_Given information_.
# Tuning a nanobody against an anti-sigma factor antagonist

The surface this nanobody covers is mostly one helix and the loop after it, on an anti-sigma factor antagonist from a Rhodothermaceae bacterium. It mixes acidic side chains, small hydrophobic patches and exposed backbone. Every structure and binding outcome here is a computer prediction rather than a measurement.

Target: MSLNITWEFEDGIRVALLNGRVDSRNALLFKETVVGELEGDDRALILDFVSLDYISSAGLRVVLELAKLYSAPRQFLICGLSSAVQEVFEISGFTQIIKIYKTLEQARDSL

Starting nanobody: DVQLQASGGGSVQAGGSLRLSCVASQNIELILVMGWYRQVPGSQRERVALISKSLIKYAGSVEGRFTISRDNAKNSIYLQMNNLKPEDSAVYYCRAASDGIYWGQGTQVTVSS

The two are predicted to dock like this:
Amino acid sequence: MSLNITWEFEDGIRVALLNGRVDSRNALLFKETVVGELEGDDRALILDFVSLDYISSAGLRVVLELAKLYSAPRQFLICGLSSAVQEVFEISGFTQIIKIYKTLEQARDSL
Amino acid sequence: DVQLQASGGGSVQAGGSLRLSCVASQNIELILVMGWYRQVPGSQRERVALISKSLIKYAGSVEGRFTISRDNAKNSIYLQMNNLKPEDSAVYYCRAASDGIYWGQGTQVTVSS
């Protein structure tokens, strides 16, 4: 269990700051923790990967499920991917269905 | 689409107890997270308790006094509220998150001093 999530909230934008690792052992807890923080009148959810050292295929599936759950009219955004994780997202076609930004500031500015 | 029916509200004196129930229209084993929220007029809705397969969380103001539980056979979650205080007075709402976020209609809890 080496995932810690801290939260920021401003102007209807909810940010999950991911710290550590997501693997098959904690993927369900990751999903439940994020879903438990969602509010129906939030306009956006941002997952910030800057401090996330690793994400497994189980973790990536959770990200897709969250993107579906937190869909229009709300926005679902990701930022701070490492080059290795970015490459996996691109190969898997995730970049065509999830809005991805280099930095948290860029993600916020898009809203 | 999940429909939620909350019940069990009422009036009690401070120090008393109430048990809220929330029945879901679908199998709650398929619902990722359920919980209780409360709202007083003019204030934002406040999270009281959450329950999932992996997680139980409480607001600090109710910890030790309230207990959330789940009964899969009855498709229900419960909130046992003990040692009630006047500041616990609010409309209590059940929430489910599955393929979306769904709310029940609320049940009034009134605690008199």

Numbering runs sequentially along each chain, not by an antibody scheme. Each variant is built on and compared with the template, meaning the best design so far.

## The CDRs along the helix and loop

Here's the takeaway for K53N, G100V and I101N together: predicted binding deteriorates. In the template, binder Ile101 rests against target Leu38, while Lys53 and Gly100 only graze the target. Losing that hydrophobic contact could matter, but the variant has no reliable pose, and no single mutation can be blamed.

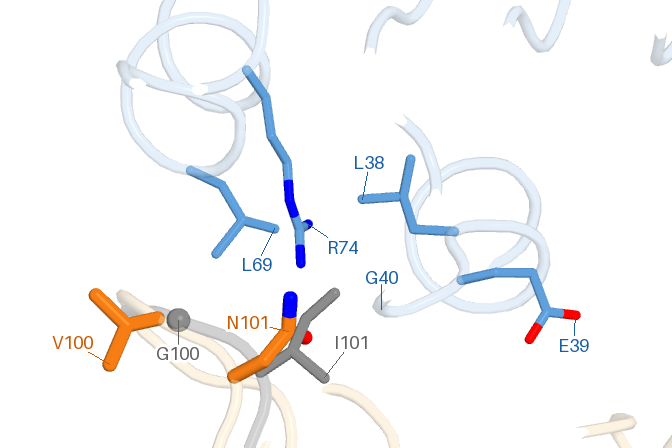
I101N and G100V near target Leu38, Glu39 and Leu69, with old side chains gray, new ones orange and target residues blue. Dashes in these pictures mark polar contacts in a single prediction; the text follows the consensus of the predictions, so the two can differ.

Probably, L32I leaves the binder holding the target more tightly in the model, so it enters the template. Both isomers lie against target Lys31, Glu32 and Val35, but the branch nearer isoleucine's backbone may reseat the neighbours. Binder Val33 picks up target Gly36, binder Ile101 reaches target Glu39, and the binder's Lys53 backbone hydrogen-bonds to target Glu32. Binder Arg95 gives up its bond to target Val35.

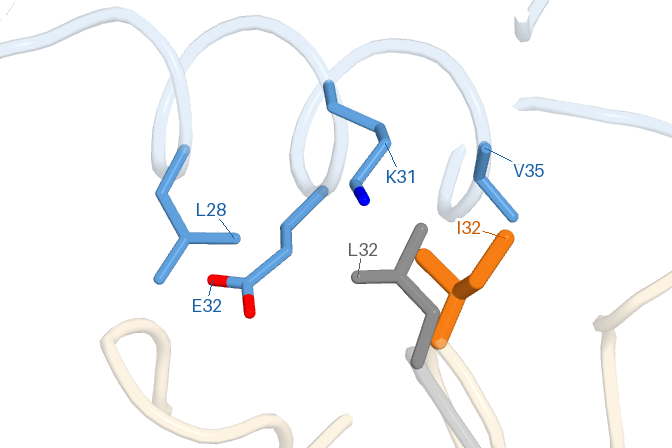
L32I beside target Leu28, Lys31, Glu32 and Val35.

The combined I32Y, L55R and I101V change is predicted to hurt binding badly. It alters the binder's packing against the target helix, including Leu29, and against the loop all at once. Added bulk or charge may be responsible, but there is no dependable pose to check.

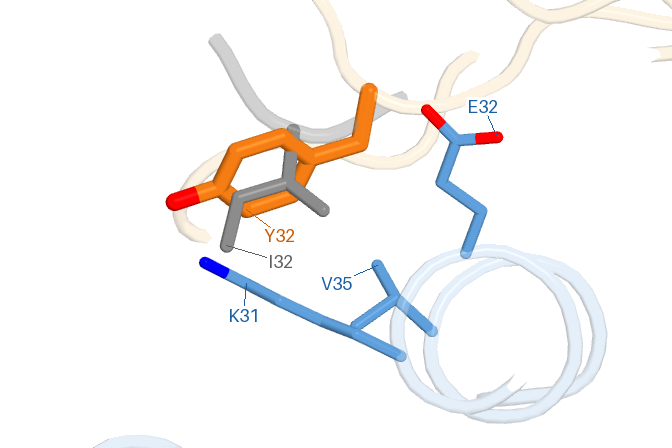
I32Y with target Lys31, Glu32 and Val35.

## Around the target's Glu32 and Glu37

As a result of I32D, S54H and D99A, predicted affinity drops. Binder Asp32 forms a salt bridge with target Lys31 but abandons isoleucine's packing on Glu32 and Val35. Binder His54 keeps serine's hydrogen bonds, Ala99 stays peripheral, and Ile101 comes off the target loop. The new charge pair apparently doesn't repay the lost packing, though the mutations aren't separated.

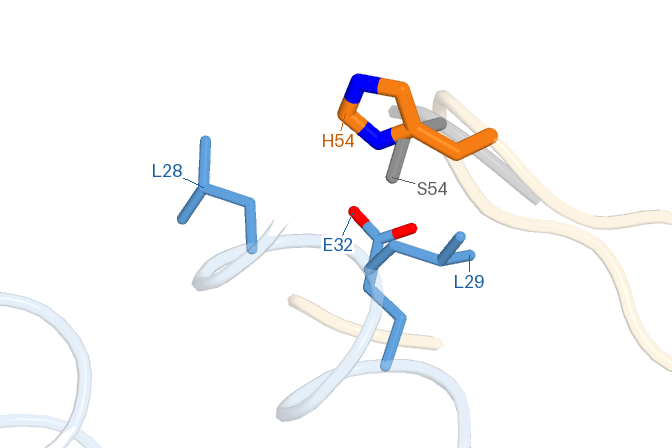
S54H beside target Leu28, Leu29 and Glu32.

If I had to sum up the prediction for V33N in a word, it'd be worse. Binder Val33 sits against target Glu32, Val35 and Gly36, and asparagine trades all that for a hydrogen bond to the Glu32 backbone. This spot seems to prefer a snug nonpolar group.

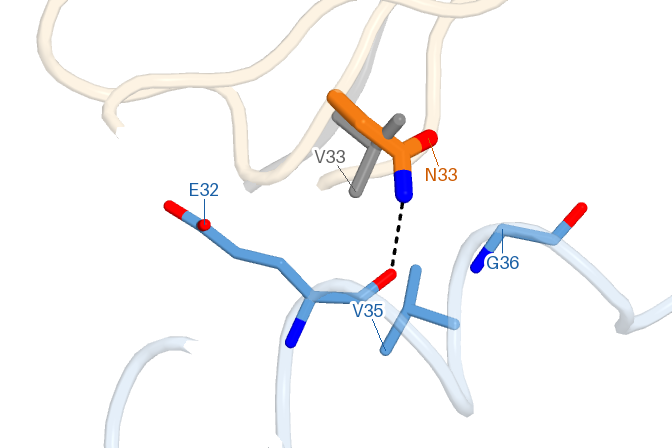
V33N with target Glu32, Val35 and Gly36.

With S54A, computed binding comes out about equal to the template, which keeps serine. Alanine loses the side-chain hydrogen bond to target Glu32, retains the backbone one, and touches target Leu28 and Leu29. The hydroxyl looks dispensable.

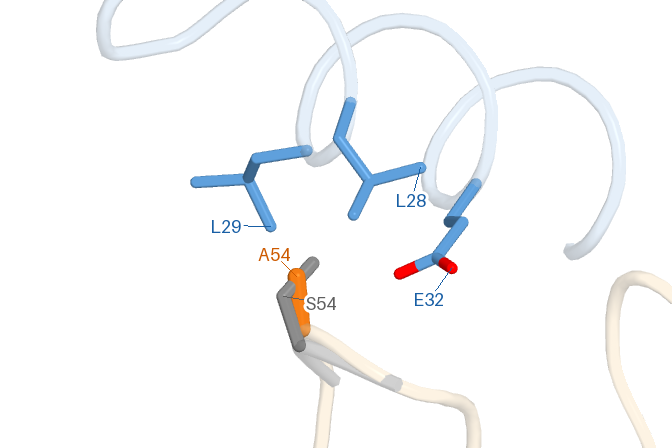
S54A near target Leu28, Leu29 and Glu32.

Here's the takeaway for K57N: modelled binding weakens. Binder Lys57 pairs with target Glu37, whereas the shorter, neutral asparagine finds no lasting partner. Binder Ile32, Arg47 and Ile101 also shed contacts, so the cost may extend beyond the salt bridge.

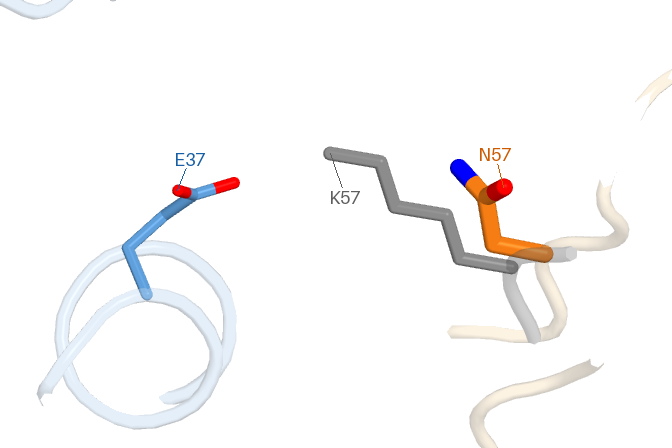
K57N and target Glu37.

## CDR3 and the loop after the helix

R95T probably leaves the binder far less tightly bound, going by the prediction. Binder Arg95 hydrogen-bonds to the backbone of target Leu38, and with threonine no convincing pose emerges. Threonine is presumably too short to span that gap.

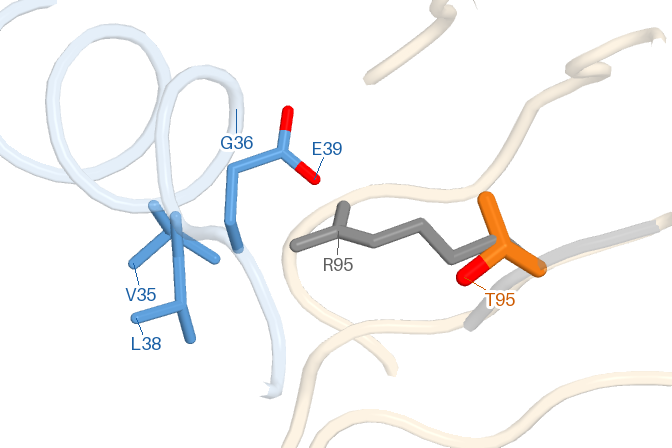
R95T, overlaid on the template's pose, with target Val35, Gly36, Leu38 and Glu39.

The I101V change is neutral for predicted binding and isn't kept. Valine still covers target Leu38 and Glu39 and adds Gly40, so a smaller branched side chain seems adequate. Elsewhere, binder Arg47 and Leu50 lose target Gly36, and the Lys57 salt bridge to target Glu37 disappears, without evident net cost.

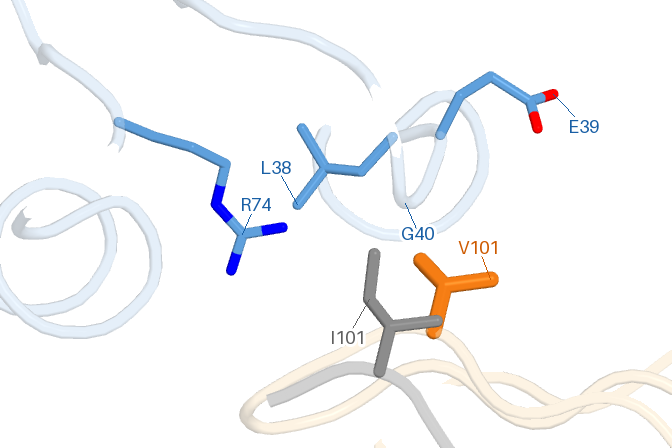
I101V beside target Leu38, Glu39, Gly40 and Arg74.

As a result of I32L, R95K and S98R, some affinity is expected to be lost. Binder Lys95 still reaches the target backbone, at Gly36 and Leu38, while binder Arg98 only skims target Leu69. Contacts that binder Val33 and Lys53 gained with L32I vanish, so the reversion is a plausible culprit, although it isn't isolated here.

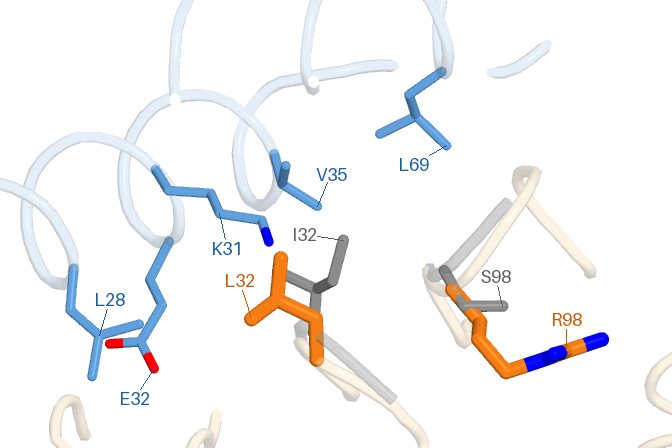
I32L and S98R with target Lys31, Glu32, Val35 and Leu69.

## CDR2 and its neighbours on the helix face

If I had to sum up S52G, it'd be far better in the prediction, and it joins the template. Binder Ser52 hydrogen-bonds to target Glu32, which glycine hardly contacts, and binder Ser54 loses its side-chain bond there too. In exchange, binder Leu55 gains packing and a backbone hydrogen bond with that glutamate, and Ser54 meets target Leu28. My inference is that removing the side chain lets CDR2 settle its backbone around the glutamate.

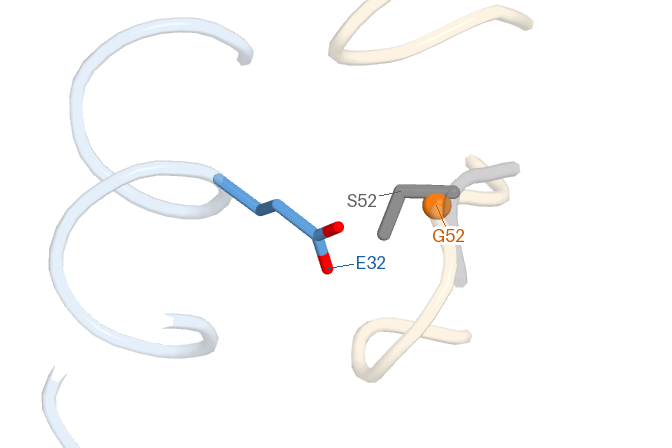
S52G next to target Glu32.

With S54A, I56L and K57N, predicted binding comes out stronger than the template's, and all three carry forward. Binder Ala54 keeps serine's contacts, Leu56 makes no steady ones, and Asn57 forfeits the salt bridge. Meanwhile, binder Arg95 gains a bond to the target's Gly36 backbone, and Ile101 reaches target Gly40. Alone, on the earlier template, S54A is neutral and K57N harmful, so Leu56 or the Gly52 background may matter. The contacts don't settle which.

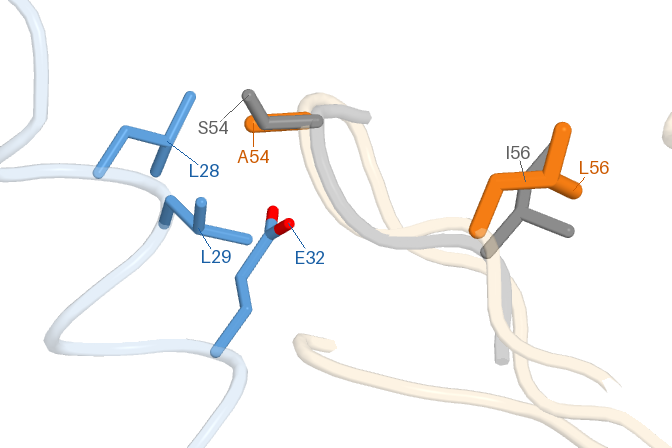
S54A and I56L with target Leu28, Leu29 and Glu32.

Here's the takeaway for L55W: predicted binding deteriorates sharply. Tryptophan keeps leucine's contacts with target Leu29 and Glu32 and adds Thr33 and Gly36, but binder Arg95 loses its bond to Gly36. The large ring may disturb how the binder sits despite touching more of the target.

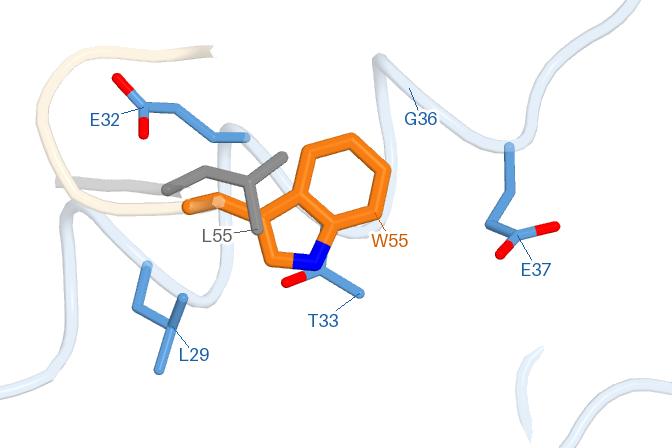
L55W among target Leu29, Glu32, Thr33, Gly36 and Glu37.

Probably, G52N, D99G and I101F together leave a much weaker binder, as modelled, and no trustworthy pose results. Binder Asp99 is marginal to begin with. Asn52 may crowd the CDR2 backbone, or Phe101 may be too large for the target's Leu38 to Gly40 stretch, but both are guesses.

_Exercise brief_.
Exact copy, no pictures: write out all the records above.

_Exercise result_.
# Tuning a nanobody against an anti-sigma factor antagonist

The surface this nanobody covers is mostly one helix and the loop after it, on an anti-sigma factor antagonist from a Rhodothermaceae bacterium. It mixes acidic side chains, small hydrophobic patches and exposed backbone. Every structure and binding outcome here is a computer prediction rather than a measurement.

Target: MSLNITWEFEDGIRVALLNGRVDSRNALLFKETVVGELEGDDRALILDFVSLDYISSAGLRVVLELAKLYSAPRQFLICGLSSAVQEVFEISGFTQIIKIYKTLEQARDSL

Starting nanobody: DVQLQASGGGSVQAGGSLRLSCVASQNIELILVMGWYRQVPGSQRERVALISKSLIKYAGSVEGRFTISRDNAKNSIYLQMNNLKPEDSAVYYCRAASDGIYWGQGTQVTVSS

The two are predicted to dock like this:
Amino acid sequence: MSLNITWEFEDGIRVALLNGRVDSRNALLFKETVVGELEGDDRALILDFVSLDYISSAGLRVVLELAKLYSAPRQFLICGLSSAVQEVFEISGFTQIIKIYKTLEQARDSL
Amino acid sequence: DVQLQASGGGSVQAGGSLRLSCVASQNIELILVMGWYRQVPGSQRERVALISKSLIKYAGSVEGRFTISRDNAKNSIYLQMNNLKPEDSAVYYCRAASDGIYWGQGTQVTVSS
């Protein structure tokens, strides 16, 4: 269990700051923790990967499920991917269905 | 689409107890997270308790006094509220998150001093 999530909230934008690792052992807890923080009148959810050292295929599936759950009219955004994780997202076609930004500031500015 | 029916509200004196129930229209084993929220007029809705397969969380103001539980056979979650205080007075709402976020209609809890 080496995932810690801290939260920021401003102007209807909810940010999950991911710290550590997501693997098959904690993927369900990751999903439940994020879903438990969602509010129906939030306009956006941002997952910030800057401090996330690793994400497994189980973790990536959770990200897709969250993107579906937190869909229009709300926005679902990701930022701070490492080059290795970015490459996996691109190969898997995730970049065509999830809005991805280099930095948290860029993600916020898009809203 | 999940429909939620909350019940069990009422009036009690401070120090008393109430048990809220929330029945879901679908199998709650398929619902990722359920919980209780409360709202007083003019204030934002406040999270009281959450329950999932992996997680139980409480607001600090109710910890030790309230207990959330789940009964899969009855498709229900419960909130046992003990040692009630006047500041616990609010409309209590059940929430489910599955393929979306769904709310029940609320049940009034009134605690008199």

Numbering runs sequentially along each chain, not by an antibody scheme. Each variant is built on and compared with the template, meaning the best design so far.

## The CDRs along the helix and loop

Here's the takeaway for K53N, G100V and I101N together: predicted binding deteriorates. In the template, binder Ile101 rests against target Leu38, while Lys53 and Gly100 only graze the target. Losing that hydrophobic contact could matter, but the variant has no reliable pose, and no single mutation can be blamed.

I101N and G100V near target Leu38, Glu39 and Leu69, with old side chains gray, new ones orange and target residues blue. Dashes in these pictures mark polar contacts in a single prediction; the text follows the consensus of the predictions, so the two can differ.

Probably, L32I leaves the binder holding the target more tightly in the model, so it enters the template. Both isomers lie against target Lys31, Glu32 and Val35, but the branch nearer isoleucine's backbone may reseat the neighbours. Binder Val33 picks up target Gly36, binder Ile101 reaches target Glu39, and the binder's Lys53 backbone hydrogen-bonds to target Glu32. Binder Arg95 gives up its bond to target Val35.

L32I beside target Leu28, Lys31, Glu32 and Val35.

The combined I32Y, L55R and I101V change is predicted to hurt binding badly. It alters the binder's packing against the target helix, including Leu29, and against the loop all at once. Added bulk or charge may be responsible, but there is no dependable pose to check.

I32Y with target Lys31, Glu32 and Val35.

## Around the target's Glu32 and Glu37

As a result of I32D, S54H and D99A, predicted affinity drops. Binder Asp32 forms a salt bridge with target Lys31 but abandons isoleucine's packing on Glu32 and Val35. Binder His54 keeps serine's hydrogen bonds, Ala99 stays peripheral, and Ile101 comes off the target loop. The new charge pair apparently doesn't repay the lost packing, though the mutations aren't separated.

S54H beside target Leu28, Leu29 and Glu32.

If I had to sum up the prediction for V33N in a word, it'd be worse. Binder Val33 sits against target Glu32, Val35 and Gly36, and asparagine trades all that for a hydrogen bond to the Glu32 backbone. This spot seems to prefer a snug nonpolar group.

V33N with target Glu32, Val35 and Gly36.

With S54A, computed binding comes out about equal to the template, which keeps serine. Alanine loses the side-chain hydrogen bond to target Glu32, retains the backbone one, and touches target Leu28 and Leu29. The hydroxyl looks dispensable.

S54A near target Leu28, Leu29 and Glu32.

Here's the takeaway for K57N: modelled binding weakens. Binder Lys57 pairs with target Glu37, whereas the shorter, neutral asparagine finds no lasting partner. Binder Ile32, Arg47 and Ile101 also shed contacts, so the cost may extend beyond the salt bridge.

K57N and target Glu37.

## CDR3 and the loop after the helix

R95T probably leaves the binder far less tightly bound, going by the prediction. Binder Arg95 hydrogen-bonds to the backbone of target Leu38, and with threonine no convincing pose emerges. Threonine is presumably too short to span that gap.

R95T, overlaid on the template's pose, with target Val35, Gly36, Leu38 and Glu39.

The I101V change is neutral for predicted binding and isn't kept. Valine still covers target Leu38 and Glu39 and adds Gly40, so a smaller branched side chain seems adequate. Elsewhere, binder Arg47 and Leu50 lose target Gly36, and the Lys57 salt bridge to target Glu37 disappears, without evident net cost.

I101V beside target Leu38, Glu39, Gly40 and Arg74.

As a result of I32L, R95K and S98R, some affinity is expected to be lost. Binder Lys95 still reaches the target backbone, at Gly36 and Leu38, while binder Arg98 only skims target Leu69. Contacts that binder Val33 and Lys53 gained with L32I vanish, so the reversion is a plausible culprit, although it isn't isolated here.

I32L and S98R with target Lys31, Glu32, Val35 and Leu69.

## CDR2 and its neighbours on the helix face

If I had to sum up S52G, it'd be far better in the prediction, and it joins the template. Binder Ser52 hydrogen-bonds to target Glu32, which glycine hardly contacts, and binder Ser54 loses its side-chain bond there too. In exchange, binder Leu55 gains packing and a backbone hydrogen bond with that glutamate, and Ser54 meets target Leu28. My inference is that removing the side chain lets CDR2 settle its backbone around the glutamate.

S52G next to target Glu32.

With S54A, I56L and K57N, predicted binding comes out stronger than the template's, and all three carry forward. Binder Ala54 keeps serine's contacts, Leu56 makes no steady ones, and Asn57 forfeits the salt bridge. Meanwhile, binder Arg95 gains a bond to the target's Gly36 backbone, and Ile101 reaches target Gly40. Alone, on the earlier template, S54A is neutral and K57N harmful, so Leu56 or the Gly52 background may matter. The contacts don't settle which.

S54A and I56L with target Leu28, Leu29 and Glu32.

Here's the takeaway for L55W: predicted binding deteriorates sharply. Tryptophan keeps leucine's contacts with target Leu29 and Glu32 and adds Thr33 and Gly36, but binder Arg95 loses its bond to Gly36. The large ring may disturb how the binder sits despite touching more of the target.

L55W among target Leu29, Glu32, Thr33, Gly36 and Glu37.

Probably, G52N, D99G and I101F together leave a much weaker binder, as modelled, and no trustworthy pose results. Binder Asp99 is marginal to begin with. Asn52 may crowd the CDR2 backbone, or Phe101 may be too large for the target's Leu38 to Gly40 stretch, but both are guesses.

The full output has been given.